En las últimas décadas, el contexto de los gobiernos locales en México ha evidenciado cómo las posiciones edilicias (síndicos y regidores), se han convertido, en muchos de los casos, en un pesado lastre político, financiero y administrativo, al alejarse de su esencia “legislativo-consultiva”, para adueñarse de funciones e incluso posiciones ejecutivas; dejando de actuar así, como contrapesos reales dentro de los ayuntamientos, derivando en obstáculos para la gestión local. Los elevados costos asociados con sus salarios y prerrogativas se traducen en una carga desproporcionada para los presupuestos, en especial en aquellos ayuntamientos con comunidades sumidas en la pobreza y, por tanto, con recursos muy limitados. En muchas de estas localidades, el Cabildo ha dejado de ser un foro de deliberación efectiva para convertirse en un espacio de intereses partidistas y personales donde los regidores, en lugar de desempeñar una función fiscalizadora constructiva, se tornan en una oposición sistemática a los alcaldes, lo que dificulta la implementación de programas y políticas en beneficio de la ciudadanía, erosionando la democracia, al fomentar el conflicto interno y la inoperancia del gobierno municipal.
Dichas características en este órgano edilicio virreinal, obliga a cuestionar si sigue siendo el correcto para acotar las instituciones locales, cumpliendo con sus propósitos originales o si, por el contrario, necesita una reforma profunda que responda a la realidad de un México que no ha dejado de evolucionar; replanteando el número de regidores y síndicos, junto con la redefinición de sus funciones y atribuciones que aligere la carga presupuestaria y garantice que los recursos municipales se destinen a áreas prioritarias, como infraestructura, seguridad y desarrollo social, a la vez de impulsar la profesionalización y capacitación de los integrantes del Cabildo, que les permita mejorar su desempeño y recuperar la confianza ciudadana.

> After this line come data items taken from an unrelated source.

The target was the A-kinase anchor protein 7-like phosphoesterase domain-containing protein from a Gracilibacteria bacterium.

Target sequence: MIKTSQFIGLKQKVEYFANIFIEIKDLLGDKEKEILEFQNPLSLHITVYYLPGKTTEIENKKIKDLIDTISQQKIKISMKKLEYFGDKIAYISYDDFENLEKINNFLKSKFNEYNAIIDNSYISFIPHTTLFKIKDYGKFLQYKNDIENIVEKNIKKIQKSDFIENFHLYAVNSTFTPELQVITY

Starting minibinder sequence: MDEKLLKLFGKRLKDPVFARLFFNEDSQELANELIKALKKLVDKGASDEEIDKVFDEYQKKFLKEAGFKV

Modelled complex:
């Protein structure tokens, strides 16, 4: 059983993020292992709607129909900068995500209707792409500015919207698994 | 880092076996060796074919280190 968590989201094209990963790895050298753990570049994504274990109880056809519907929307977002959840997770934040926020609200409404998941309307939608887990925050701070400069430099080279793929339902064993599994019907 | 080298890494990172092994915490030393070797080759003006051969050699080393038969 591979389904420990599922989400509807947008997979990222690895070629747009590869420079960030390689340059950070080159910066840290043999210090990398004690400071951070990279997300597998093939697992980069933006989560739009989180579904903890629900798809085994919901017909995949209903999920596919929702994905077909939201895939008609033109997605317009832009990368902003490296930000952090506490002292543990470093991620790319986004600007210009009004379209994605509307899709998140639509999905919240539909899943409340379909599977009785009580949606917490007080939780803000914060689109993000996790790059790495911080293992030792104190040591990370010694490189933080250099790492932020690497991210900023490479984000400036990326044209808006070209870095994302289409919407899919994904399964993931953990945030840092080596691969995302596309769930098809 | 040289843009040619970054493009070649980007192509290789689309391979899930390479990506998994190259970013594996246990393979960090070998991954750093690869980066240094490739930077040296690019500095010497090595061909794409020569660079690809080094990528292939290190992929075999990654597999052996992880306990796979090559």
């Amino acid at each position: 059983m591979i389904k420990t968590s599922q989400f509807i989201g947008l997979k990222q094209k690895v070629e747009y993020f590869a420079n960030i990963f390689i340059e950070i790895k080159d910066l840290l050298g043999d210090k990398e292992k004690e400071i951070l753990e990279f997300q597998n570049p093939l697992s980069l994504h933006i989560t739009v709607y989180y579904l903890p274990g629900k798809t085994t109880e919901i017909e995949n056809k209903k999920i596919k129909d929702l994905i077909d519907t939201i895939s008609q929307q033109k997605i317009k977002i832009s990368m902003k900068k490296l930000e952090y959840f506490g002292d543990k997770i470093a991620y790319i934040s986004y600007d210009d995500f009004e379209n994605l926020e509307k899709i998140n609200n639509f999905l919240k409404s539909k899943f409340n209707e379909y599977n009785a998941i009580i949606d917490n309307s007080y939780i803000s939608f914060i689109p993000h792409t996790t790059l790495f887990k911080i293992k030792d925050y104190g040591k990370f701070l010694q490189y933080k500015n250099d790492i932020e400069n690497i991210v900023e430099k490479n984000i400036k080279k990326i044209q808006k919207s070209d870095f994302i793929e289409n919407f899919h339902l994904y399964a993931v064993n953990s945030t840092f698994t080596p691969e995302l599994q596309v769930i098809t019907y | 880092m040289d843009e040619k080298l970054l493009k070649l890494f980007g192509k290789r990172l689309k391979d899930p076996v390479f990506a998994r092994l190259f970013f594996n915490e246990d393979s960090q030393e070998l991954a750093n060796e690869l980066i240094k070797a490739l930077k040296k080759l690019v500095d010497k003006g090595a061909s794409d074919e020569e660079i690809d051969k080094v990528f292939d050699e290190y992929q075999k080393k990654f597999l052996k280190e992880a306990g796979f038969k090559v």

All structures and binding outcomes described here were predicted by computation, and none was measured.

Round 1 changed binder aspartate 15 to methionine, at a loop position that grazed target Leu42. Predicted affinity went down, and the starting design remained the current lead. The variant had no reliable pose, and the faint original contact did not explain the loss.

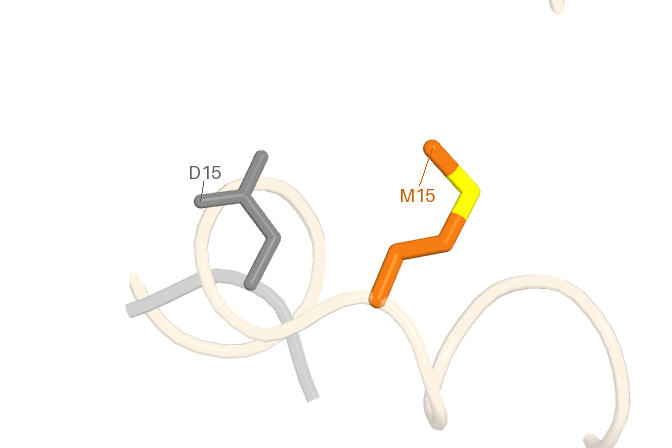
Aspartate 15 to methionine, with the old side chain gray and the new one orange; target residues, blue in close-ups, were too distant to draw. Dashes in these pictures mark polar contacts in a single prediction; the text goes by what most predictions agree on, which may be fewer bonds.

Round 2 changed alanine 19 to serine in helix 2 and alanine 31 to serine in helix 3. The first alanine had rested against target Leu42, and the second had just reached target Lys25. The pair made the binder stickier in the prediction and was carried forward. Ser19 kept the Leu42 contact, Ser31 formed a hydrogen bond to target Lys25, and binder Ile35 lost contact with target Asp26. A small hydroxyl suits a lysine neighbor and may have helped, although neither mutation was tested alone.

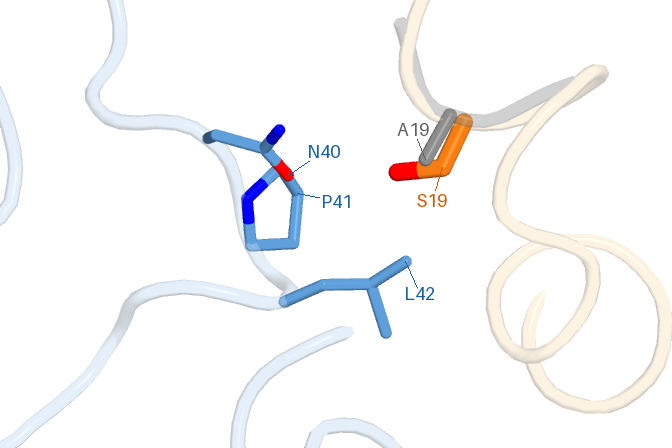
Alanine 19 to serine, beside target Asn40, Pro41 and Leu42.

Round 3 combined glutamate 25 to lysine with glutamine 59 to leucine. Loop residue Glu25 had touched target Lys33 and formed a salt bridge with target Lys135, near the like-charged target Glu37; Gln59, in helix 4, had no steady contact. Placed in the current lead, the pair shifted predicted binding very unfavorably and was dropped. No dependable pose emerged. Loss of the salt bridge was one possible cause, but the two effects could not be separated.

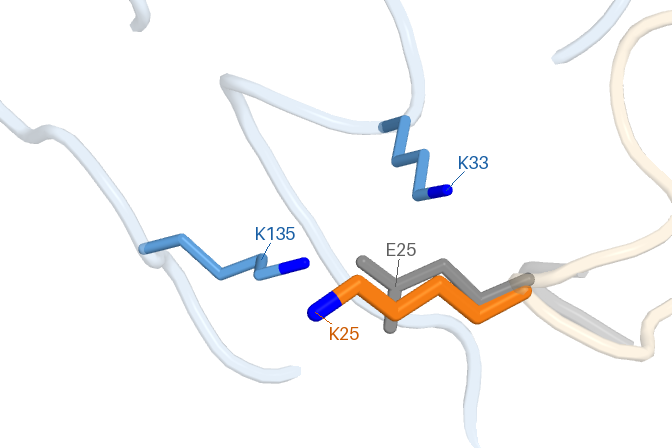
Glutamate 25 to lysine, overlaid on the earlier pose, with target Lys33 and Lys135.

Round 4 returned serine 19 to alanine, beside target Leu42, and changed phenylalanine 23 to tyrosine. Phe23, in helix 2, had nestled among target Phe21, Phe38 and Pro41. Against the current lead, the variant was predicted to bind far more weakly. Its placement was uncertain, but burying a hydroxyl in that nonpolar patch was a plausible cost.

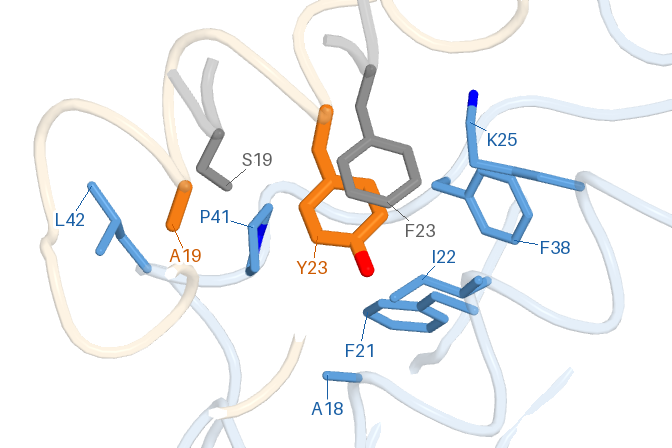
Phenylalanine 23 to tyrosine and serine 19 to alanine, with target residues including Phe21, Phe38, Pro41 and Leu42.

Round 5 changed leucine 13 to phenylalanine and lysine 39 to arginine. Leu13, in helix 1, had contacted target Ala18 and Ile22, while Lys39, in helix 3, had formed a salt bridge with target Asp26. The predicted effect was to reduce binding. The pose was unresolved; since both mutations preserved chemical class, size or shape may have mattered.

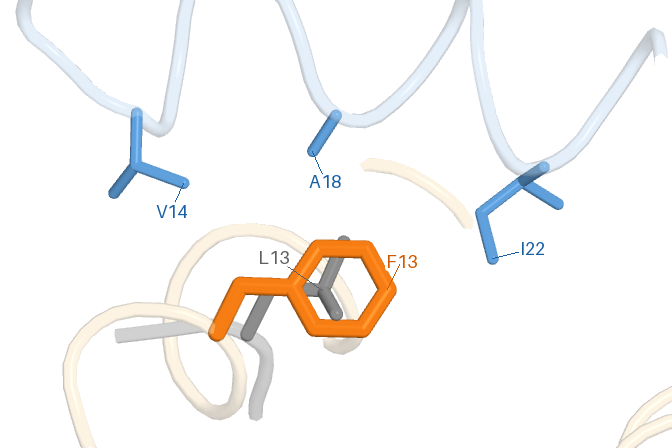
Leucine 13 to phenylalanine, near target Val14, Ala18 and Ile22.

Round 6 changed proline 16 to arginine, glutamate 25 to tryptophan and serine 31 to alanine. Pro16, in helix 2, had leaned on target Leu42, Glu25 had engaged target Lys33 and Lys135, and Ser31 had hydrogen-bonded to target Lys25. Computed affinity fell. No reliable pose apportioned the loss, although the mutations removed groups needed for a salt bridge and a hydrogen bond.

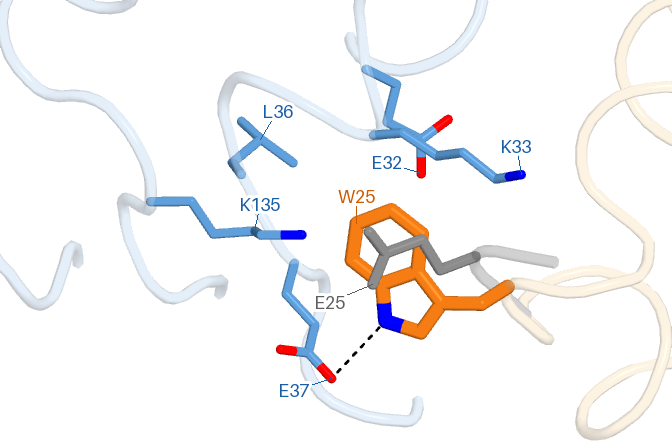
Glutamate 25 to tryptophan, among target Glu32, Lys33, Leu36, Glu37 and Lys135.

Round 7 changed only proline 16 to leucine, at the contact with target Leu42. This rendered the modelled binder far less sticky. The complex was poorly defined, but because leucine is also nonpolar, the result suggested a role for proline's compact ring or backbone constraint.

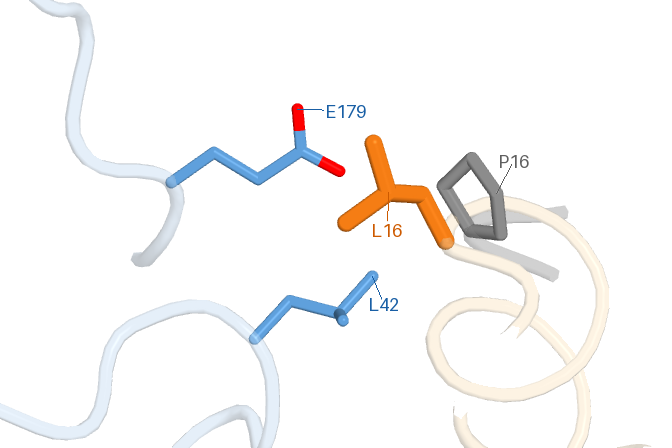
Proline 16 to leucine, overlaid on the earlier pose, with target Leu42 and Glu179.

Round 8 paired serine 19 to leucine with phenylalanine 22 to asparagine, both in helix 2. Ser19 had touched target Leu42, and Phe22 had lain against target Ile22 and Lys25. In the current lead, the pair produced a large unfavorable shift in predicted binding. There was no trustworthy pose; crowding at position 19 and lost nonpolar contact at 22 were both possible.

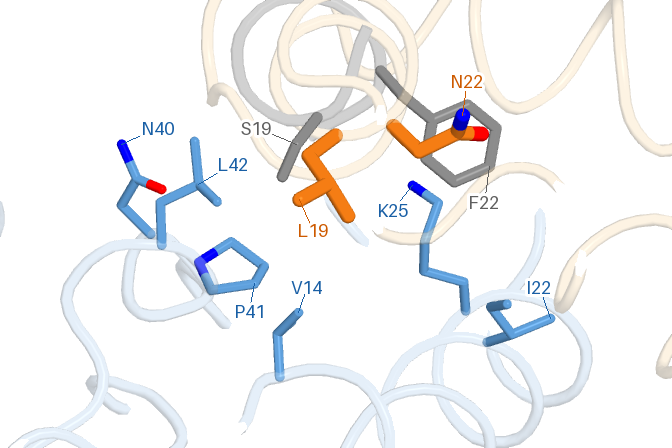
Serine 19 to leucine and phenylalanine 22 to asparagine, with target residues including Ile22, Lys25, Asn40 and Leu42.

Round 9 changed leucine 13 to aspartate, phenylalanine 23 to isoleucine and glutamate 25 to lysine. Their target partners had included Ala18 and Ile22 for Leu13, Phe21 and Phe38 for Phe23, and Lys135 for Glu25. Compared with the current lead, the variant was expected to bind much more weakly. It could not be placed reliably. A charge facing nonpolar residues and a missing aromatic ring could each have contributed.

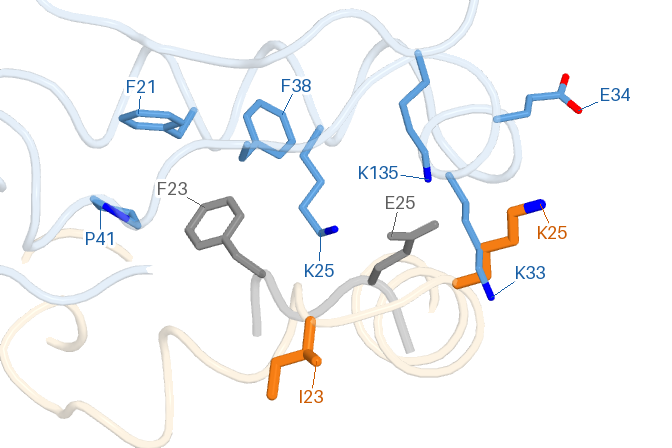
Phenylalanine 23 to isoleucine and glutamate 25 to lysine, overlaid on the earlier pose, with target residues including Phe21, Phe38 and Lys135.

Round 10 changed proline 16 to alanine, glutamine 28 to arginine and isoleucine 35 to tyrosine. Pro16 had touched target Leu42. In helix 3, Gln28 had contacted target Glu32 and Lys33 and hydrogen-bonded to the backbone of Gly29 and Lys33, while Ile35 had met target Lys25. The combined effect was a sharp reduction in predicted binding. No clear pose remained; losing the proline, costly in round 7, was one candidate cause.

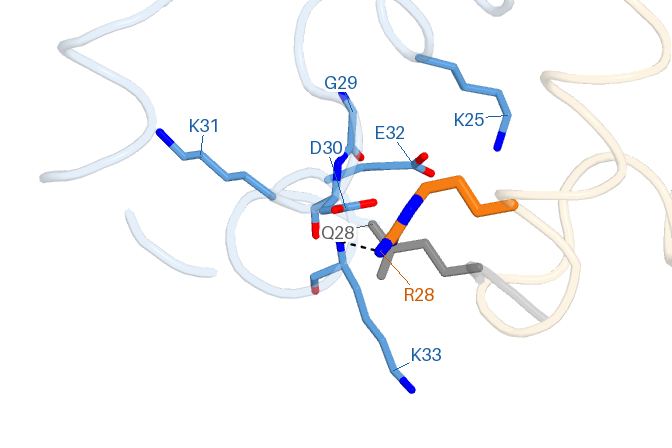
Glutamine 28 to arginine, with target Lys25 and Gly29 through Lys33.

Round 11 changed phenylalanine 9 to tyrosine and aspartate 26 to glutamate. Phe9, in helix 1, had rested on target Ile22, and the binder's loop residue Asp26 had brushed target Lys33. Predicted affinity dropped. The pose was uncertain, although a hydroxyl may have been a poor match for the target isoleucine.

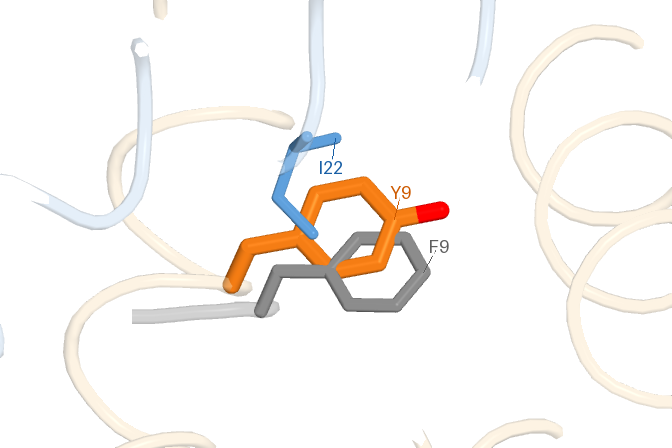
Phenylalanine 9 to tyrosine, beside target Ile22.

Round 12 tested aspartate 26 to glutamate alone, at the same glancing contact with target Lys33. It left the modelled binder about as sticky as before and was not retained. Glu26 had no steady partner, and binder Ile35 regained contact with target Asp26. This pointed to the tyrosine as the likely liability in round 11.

La historia del Cabildo en México refleja cómo las instituciones públicas deben evolucionar para estar acordes a su tiempo, y solo así, evitar perder su razón de ser al no adaptarse a las necesidades de su contexto y momento histórico y, por el contrario, mantenerse como un órgano eficiente y orientado al servicio público; no en un espacio caracterizado por la inercia, el conflicto y el dispendio de recursos. Es momento, sin duda, de incluir en la agenda política y el debate público, la pertinencia de actualizar esta ancestral figura administrativa.